▶ [Your assignment] Only lines with the word "several" are needed; collect each of them from the listing below.

────────────────────────────────────────

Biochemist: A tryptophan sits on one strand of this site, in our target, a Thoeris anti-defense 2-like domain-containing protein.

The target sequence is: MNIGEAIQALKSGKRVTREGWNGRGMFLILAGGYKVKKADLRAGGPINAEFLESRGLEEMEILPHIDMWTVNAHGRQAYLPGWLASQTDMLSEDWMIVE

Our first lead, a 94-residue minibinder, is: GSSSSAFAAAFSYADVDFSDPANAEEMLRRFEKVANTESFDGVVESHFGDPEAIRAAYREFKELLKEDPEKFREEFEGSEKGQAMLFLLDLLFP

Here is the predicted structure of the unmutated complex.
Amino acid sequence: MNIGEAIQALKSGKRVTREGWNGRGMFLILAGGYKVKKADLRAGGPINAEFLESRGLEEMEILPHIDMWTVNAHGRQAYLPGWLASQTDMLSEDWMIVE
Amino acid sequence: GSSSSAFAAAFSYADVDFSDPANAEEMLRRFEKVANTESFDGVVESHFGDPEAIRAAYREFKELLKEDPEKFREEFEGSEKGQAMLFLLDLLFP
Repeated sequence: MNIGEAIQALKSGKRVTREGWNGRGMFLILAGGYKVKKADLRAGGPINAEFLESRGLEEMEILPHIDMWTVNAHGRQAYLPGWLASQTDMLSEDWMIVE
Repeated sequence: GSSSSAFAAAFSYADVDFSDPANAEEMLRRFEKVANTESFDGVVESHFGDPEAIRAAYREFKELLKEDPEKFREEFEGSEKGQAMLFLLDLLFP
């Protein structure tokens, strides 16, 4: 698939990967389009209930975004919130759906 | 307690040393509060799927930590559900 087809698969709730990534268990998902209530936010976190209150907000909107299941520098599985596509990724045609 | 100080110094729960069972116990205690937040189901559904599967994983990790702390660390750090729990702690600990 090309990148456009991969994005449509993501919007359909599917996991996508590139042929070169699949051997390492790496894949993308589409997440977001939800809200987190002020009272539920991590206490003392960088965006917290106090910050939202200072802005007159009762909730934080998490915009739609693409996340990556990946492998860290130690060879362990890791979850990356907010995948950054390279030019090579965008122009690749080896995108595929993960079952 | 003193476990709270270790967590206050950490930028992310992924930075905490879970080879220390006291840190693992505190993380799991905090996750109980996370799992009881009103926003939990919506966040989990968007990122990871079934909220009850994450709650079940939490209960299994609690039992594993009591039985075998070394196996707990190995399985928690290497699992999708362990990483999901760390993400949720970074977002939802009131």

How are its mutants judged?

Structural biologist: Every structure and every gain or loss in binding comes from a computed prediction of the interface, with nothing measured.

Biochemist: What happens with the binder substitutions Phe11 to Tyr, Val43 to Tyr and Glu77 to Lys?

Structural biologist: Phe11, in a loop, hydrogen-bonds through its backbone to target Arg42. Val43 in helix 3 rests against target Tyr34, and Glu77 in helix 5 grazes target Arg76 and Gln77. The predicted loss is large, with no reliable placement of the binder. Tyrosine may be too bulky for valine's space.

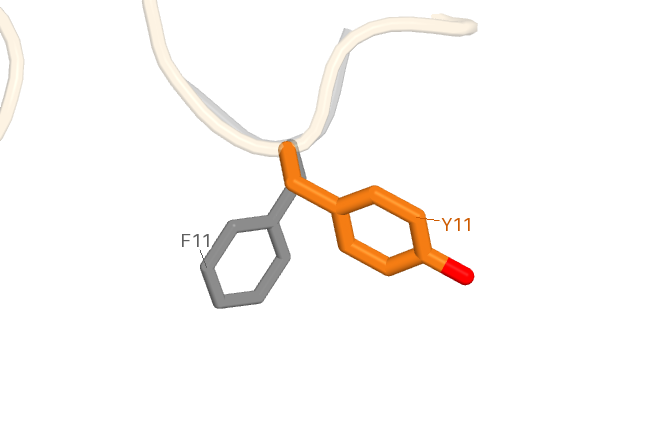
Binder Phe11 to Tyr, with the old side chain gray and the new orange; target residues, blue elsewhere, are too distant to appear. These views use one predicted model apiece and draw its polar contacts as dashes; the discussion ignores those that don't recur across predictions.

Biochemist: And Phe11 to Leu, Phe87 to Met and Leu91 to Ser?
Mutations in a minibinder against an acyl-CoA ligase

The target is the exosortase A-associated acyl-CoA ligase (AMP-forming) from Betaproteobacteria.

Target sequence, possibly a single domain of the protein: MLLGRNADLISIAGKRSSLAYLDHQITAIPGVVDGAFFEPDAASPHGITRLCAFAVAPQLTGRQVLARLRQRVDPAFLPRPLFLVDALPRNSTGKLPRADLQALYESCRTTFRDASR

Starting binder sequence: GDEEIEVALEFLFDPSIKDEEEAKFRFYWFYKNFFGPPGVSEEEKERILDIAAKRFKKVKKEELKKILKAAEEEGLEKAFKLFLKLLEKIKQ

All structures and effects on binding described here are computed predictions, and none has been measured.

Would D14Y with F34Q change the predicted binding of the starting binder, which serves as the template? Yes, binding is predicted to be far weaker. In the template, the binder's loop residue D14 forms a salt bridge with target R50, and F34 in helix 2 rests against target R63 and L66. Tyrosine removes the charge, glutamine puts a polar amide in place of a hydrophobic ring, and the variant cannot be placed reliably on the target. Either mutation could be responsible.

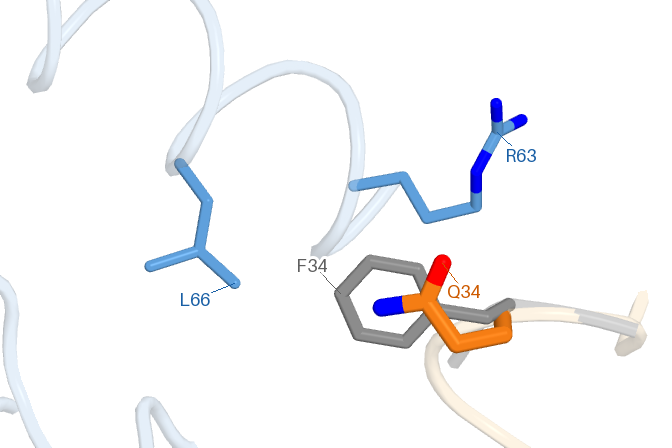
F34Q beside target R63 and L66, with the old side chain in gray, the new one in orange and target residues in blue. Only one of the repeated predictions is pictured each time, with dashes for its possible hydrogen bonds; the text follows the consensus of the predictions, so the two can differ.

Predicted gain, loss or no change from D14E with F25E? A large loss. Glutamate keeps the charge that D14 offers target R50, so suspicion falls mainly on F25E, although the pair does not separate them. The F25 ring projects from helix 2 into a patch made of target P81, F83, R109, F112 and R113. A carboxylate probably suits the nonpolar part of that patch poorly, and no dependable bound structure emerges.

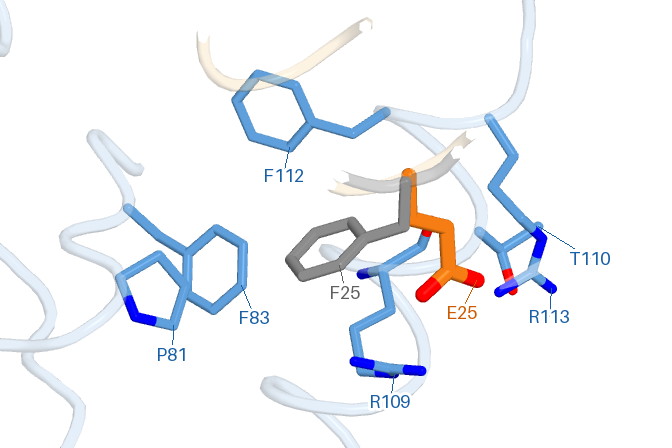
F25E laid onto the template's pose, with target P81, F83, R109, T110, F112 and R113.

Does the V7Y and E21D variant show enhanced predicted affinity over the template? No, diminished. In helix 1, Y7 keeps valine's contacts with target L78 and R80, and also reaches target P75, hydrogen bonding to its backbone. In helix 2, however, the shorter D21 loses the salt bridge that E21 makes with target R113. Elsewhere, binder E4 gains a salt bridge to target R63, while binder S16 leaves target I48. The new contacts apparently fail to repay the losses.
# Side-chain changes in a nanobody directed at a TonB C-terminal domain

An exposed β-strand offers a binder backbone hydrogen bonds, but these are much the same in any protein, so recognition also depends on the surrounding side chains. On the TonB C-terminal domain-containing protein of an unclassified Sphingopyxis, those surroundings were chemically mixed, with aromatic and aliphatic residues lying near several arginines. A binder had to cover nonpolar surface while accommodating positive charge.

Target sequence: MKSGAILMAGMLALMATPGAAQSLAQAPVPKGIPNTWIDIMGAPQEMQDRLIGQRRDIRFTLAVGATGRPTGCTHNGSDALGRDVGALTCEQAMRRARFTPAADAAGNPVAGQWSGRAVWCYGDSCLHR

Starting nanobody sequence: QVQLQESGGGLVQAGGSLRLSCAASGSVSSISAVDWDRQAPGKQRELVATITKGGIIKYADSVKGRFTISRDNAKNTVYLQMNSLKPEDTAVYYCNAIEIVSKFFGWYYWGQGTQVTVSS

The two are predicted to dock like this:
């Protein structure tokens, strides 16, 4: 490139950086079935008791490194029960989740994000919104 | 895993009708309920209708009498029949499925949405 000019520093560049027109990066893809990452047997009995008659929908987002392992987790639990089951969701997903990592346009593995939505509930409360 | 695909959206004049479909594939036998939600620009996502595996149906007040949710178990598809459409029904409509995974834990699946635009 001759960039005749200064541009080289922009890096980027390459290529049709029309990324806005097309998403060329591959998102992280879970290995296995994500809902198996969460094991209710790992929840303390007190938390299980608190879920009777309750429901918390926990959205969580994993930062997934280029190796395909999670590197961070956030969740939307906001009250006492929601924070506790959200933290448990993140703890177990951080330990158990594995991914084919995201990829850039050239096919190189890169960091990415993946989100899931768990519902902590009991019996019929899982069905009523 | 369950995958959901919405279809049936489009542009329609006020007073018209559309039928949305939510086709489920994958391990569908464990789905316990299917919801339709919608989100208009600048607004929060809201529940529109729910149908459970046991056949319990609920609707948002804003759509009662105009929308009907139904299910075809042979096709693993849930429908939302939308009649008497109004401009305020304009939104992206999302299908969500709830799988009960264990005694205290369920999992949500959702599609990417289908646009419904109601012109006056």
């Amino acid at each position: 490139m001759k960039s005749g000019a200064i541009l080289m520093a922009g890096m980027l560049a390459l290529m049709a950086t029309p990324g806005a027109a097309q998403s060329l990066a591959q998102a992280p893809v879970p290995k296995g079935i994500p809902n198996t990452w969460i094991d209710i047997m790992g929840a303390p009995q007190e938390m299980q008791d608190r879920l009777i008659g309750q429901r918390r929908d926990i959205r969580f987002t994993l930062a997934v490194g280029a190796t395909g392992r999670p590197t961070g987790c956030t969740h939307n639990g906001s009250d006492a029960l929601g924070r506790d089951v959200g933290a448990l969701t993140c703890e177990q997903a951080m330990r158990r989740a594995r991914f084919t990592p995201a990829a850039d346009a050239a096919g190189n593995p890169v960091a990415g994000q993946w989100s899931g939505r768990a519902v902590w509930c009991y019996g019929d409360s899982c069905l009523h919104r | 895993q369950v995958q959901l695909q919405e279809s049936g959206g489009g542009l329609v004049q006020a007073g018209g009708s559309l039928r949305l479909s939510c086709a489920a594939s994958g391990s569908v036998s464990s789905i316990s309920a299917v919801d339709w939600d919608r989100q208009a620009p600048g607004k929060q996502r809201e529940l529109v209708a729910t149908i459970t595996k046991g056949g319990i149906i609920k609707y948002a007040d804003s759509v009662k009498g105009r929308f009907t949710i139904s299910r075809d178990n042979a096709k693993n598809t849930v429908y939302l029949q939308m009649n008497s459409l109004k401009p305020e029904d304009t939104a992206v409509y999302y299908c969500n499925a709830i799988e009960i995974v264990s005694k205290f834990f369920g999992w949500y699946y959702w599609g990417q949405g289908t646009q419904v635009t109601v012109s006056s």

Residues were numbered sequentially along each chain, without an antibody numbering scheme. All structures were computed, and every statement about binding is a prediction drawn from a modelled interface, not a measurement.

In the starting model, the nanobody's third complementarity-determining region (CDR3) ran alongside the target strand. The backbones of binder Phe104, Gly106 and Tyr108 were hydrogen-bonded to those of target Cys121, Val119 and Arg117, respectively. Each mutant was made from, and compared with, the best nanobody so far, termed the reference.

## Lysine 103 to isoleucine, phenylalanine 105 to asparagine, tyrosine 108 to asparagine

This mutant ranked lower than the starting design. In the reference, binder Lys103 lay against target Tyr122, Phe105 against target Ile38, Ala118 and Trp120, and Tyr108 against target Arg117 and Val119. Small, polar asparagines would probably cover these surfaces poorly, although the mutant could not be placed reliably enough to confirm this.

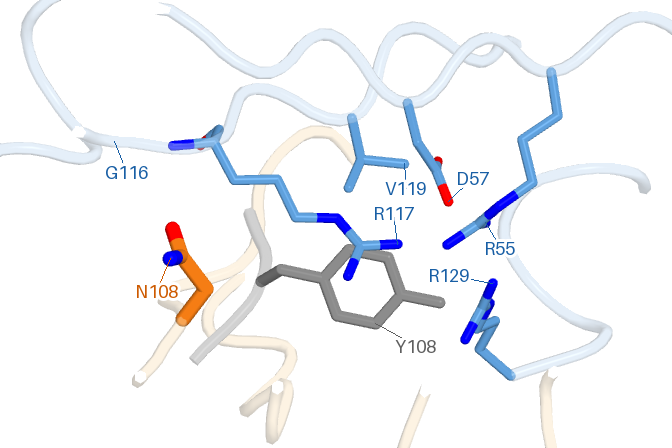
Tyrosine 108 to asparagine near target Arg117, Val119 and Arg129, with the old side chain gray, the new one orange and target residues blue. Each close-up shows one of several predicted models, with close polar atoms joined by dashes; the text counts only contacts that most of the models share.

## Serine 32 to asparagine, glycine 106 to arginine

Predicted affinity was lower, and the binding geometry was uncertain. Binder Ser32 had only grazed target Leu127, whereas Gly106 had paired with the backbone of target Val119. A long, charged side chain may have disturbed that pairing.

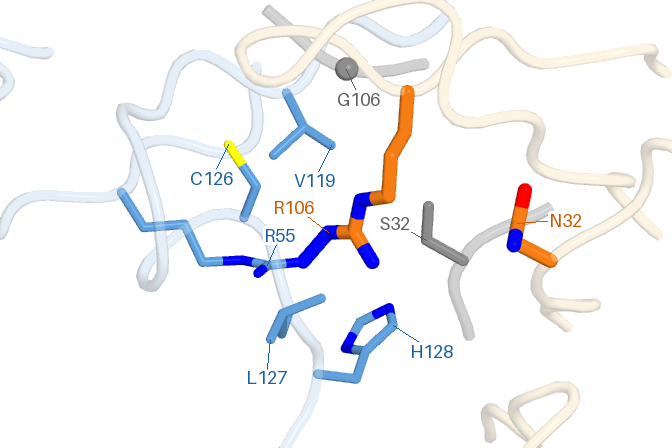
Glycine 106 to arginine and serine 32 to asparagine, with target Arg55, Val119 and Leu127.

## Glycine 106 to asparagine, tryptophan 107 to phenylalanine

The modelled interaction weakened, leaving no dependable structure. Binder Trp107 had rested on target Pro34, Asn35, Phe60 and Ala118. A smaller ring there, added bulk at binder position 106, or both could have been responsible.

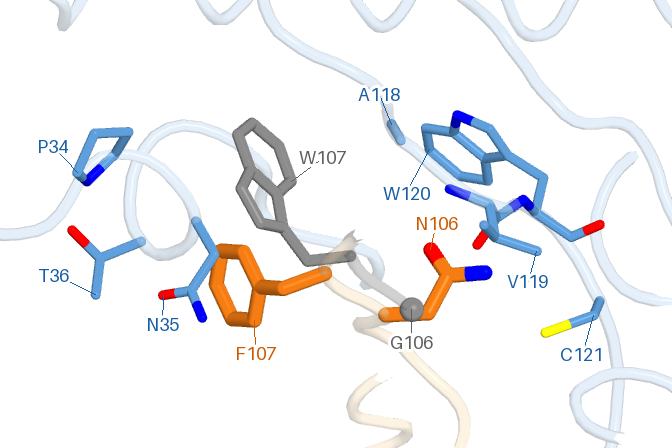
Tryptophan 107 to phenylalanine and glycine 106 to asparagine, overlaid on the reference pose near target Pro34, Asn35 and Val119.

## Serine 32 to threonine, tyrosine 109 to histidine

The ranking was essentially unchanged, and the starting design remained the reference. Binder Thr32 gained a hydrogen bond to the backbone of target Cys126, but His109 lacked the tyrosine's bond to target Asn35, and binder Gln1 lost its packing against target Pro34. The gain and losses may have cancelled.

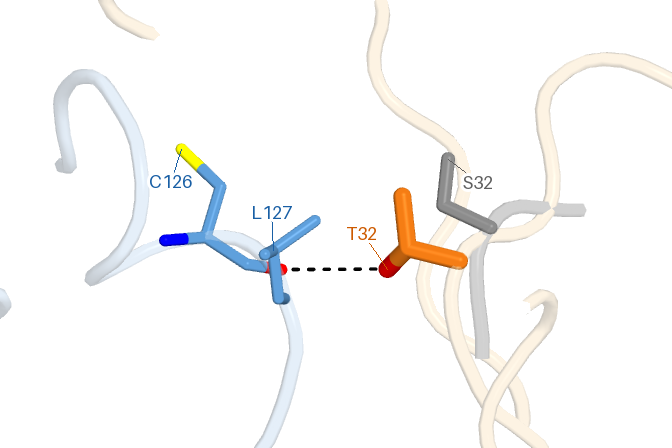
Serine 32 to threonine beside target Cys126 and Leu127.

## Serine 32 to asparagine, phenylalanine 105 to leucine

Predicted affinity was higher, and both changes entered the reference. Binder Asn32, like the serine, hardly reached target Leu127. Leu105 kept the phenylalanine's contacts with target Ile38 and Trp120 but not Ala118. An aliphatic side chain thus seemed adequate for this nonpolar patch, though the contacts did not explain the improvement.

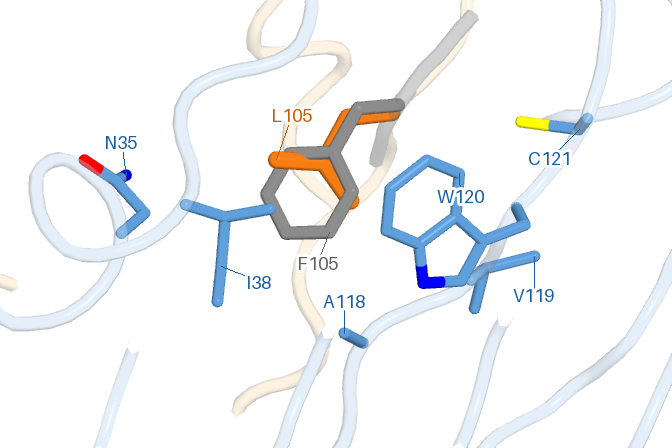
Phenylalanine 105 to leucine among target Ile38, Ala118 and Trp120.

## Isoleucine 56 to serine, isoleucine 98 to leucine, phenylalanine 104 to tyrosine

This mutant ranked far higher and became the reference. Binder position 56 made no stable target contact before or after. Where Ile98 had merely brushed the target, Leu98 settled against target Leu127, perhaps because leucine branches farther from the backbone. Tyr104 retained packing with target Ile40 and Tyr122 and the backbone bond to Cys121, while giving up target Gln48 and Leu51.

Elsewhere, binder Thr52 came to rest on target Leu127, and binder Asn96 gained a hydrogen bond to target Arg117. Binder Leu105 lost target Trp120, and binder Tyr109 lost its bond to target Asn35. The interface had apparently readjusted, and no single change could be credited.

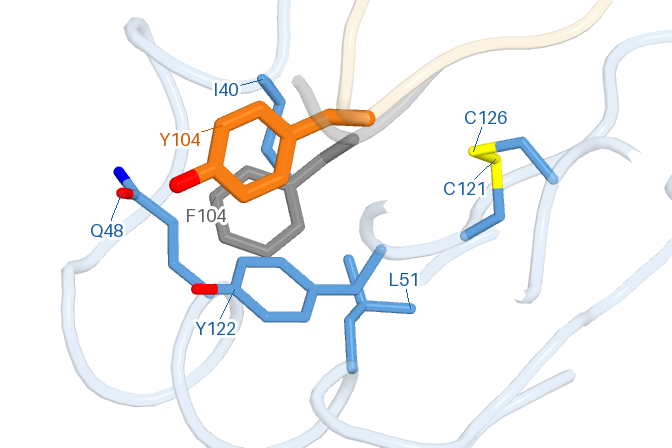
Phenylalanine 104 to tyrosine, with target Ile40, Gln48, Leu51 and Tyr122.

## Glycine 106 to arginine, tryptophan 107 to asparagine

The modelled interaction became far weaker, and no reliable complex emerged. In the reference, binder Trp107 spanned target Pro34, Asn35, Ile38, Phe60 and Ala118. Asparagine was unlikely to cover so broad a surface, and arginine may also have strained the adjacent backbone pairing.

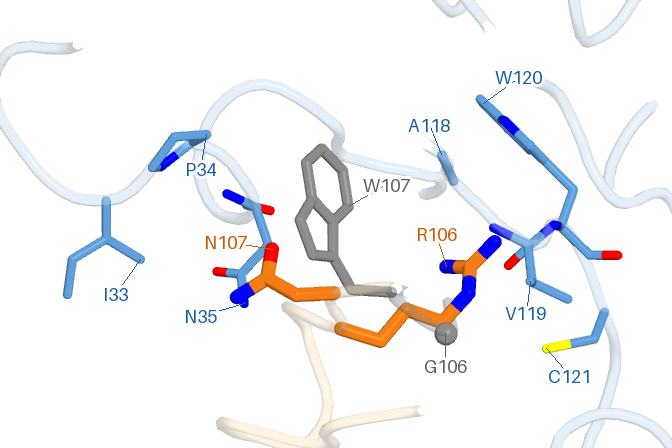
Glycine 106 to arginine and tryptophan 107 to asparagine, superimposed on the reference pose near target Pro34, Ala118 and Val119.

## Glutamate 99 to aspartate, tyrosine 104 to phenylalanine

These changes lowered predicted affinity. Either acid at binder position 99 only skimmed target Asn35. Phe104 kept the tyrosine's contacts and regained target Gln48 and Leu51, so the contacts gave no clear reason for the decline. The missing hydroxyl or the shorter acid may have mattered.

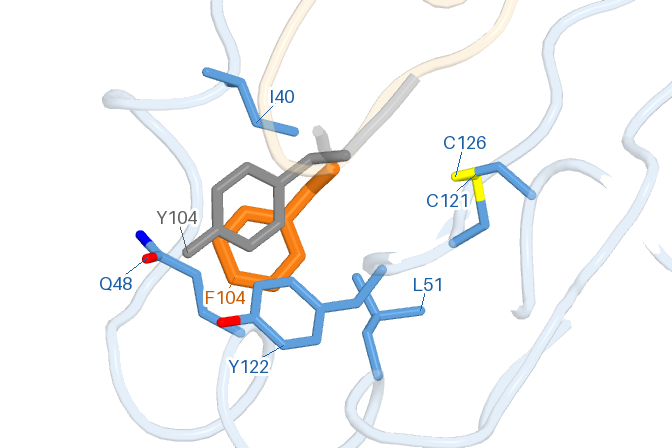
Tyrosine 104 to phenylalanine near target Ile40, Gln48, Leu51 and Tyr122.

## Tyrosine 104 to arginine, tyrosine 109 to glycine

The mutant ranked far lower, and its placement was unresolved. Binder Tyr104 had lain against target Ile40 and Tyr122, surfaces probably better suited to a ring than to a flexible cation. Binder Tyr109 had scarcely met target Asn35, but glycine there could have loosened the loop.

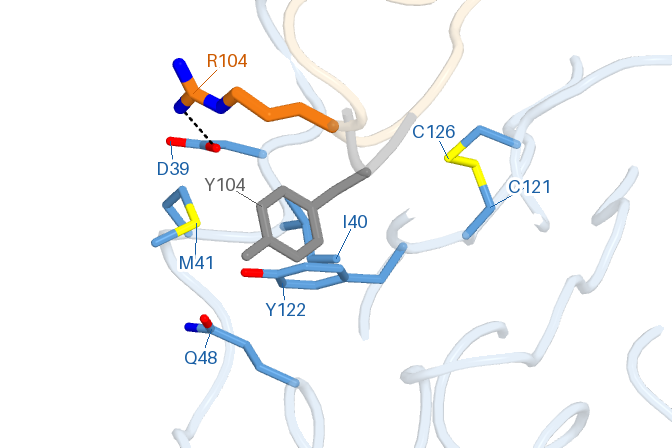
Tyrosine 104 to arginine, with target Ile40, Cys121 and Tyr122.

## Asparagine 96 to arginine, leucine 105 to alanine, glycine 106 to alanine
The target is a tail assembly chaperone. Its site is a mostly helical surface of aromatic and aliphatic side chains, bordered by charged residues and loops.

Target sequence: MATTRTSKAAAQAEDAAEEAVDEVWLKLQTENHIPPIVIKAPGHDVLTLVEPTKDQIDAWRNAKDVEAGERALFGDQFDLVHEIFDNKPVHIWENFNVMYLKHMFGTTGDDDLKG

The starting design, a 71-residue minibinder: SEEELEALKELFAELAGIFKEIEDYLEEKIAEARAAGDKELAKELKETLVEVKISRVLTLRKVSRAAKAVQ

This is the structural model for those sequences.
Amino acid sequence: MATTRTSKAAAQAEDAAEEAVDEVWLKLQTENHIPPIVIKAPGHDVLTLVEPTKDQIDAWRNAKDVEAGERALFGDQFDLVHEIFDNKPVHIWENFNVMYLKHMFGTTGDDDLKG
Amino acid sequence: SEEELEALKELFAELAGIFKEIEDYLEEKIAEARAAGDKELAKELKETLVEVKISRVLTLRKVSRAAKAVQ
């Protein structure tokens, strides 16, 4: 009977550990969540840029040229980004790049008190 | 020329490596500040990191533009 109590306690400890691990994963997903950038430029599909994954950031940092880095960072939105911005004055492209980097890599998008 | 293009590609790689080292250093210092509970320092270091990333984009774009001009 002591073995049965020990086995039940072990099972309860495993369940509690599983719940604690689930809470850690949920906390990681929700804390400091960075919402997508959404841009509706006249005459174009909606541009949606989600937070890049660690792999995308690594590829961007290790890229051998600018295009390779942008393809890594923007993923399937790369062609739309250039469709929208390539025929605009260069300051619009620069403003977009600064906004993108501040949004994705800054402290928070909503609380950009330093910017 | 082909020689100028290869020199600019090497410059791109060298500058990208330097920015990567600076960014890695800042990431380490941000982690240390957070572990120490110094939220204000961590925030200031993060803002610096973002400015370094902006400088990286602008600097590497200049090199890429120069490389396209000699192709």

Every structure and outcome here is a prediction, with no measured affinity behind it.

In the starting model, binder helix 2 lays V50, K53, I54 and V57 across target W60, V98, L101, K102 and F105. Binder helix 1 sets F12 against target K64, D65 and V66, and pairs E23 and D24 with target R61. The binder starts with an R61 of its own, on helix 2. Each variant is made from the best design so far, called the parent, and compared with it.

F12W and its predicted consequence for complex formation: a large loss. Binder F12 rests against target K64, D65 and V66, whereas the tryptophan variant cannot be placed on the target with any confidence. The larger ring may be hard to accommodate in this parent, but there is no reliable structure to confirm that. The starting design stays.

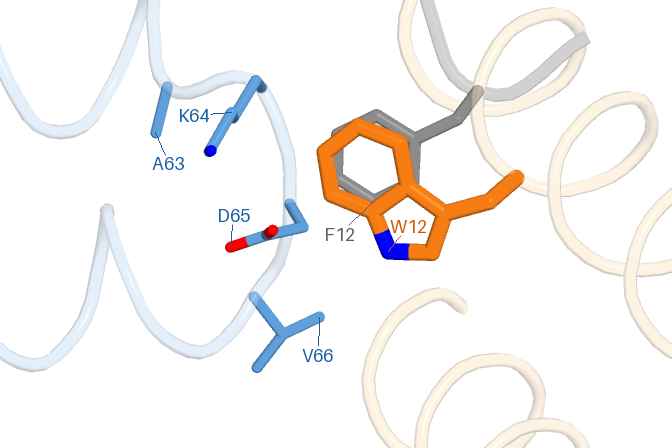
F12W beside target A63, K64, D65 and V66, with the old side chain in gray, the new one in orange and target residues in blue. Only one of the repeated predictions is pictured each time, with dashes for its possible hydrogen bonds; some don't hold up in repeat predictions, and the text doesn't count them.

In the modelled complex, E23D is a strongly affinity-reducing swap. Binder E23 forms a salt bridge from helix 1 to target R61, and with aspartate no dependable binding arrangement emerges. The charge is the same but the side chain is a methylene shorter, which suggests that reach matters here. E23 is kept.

────────────────────────────────────────

▶ [Result]
An exposed β-strand offers a binder backbone hydrogen bonds, but these are much the same in any protein, so recognition also depends on the surrounding side chains. On the TonB C-terminal domain-containing protein of an unclassified Sphingopyxis, those surroundings were chemically mixed, with aromatic and aliphatic residues lying near several arginines. A binder had to cover nonpolar surface while accommodating positive charge.
Tyrosine 108 to asparagine near target Arg117, Val119 and Arg129, with the old side chain gray, the new one orange and target residues blue. Each close-up shows one of several predicted models, with close polar atoms joined by dashes; the text counts only contacts that most of the models share.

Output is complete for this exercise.